Copy out, unchanged, every line from the start of the records to the line that contains "Predicted starting complex, target", and stop there.

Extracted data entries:
==============================

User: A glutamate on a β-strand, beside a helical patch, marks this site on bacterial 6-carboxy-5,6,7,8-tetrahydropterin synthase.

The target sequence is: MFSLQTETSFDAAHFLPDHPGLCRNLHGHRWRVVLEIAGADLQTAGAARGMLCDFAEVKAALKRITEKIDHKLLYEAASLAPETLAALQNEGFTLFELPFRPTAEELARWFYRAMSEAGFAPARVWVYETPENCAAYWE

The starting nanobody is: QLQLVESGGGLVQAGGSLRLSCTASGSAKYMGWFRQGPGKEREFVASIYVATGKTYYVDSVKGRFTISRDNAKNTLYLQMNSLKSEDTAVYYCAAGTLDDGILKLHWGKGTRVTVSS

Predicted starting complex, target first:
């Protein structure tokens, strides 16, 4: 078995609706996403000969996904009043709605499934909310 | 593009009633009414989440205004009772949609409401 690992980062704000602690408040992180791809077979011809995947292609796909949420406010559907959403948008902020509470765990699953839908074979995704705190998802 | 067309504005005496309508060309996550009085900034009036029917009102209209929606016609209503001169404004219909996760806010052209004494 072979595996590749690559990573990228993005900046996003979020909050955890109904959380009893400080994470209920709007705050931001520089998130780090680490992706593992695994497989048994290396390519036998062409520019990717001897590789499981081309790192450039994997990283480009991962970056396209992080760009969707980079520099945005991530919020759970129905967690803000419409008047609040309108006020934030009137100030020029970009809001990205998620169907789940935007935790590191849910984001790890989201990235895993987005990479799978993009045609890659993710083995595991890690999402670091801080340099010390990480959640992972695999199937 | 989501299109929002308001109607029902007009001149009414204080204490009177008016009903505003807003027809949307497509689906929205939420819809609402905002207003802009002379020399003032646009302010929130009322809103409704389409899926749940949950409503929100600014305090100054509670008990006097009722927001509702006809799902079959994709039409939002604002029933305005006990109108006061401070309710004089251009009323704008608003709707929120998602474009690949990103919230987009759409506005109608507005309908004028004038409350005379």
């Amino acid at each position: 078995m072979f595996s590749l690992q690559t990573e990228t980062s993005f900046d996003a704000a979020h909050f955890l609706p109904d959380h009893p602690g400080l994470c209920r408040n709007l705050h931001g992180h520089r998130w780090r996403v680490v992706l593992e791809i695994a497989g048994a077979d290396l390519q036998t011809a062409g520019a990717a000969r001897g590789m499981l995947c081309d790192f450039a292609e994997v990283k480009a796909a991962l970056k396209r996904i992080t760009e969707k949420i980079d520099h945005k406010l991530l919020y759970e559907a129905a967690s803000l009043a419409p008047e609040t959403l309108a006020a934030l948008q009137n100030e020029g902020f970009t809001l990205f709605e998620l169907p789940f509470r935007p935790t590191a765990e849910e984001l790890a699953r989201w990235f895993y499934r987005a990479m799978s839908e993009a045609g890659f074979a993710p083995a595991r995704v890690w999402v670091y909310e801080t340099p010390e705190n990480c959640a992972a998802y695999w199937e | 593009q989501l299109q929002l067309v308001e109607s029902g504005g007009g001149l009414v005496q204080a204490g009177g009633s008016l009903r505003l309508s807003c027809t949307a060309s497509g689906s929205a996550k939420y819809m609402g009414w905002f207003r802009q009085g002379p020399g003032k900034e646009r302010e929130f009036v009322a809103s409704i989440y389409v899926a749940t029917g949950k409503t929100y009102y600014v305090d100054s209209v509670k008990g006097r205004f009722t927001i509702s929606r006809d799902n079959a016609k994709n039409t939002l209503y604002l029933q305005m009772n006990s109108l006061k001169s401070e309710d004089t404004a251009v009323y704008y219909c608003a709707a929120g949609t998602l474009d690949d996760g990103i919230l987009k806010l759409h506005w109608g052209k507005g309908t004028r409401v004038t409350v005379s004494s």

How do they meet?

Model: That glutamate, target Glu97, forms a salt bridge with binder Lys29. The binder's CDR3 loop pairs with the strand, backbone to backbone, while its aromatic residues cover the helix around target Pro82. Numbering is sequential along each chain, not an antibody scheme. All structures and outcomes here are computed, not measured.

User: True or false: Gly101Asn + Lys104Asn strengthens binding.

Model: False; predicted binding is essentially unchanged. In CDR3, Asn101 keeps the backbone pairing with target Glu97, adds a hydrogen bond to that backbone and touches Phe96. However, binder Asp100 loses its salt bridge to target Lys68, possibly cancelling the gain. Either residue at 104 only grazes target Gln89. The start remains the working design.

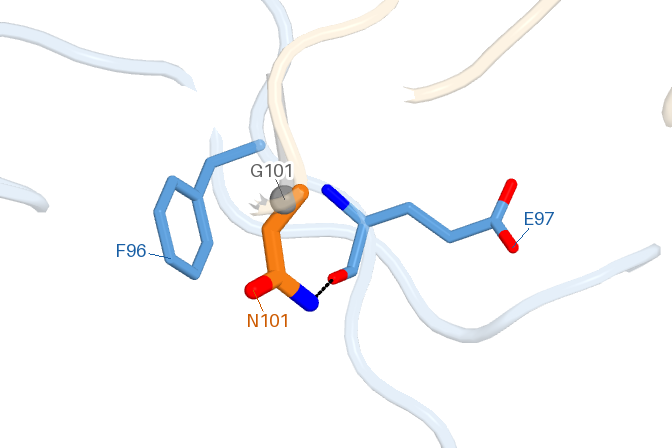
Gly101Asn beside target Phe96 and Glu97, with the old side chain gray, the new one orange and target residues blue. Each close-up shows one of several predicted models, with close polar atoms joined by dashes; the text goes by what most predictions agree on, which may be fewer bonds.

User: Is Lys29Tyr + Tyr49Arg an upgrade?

==============================

_EXERCISE ANSWER_.
User: A glutamate on a β-strand, beside a helical patch, marks this site on bacterial 6-carboxy-5,6,7,8-tetrahydropterin synthase.

The target sequence is: MFSLQTETSFDAAHFLPDHPGLCRNLHGHRWRVVLEIAGADLQTAGAARGMLCDFAEVKAALKRITEKIDHKLLYEAASLAPETLAALQNEGFTLFELPFRPTAEELARWFYRAMSEAGFAPARVWVYETPENCAAYWE

The starting nanobody is: QLQLVESGGGLVQAGGSLRLSCTASGSAKYMGWFRQGPGKEREFVASIYVATGKTYYVDSVKGRFTISRDNAKNTLYLQMNSLKSEDTAVYYCAAGTLDDGILKLHWGKGTRVTVSS

Predicted starting complex, target first:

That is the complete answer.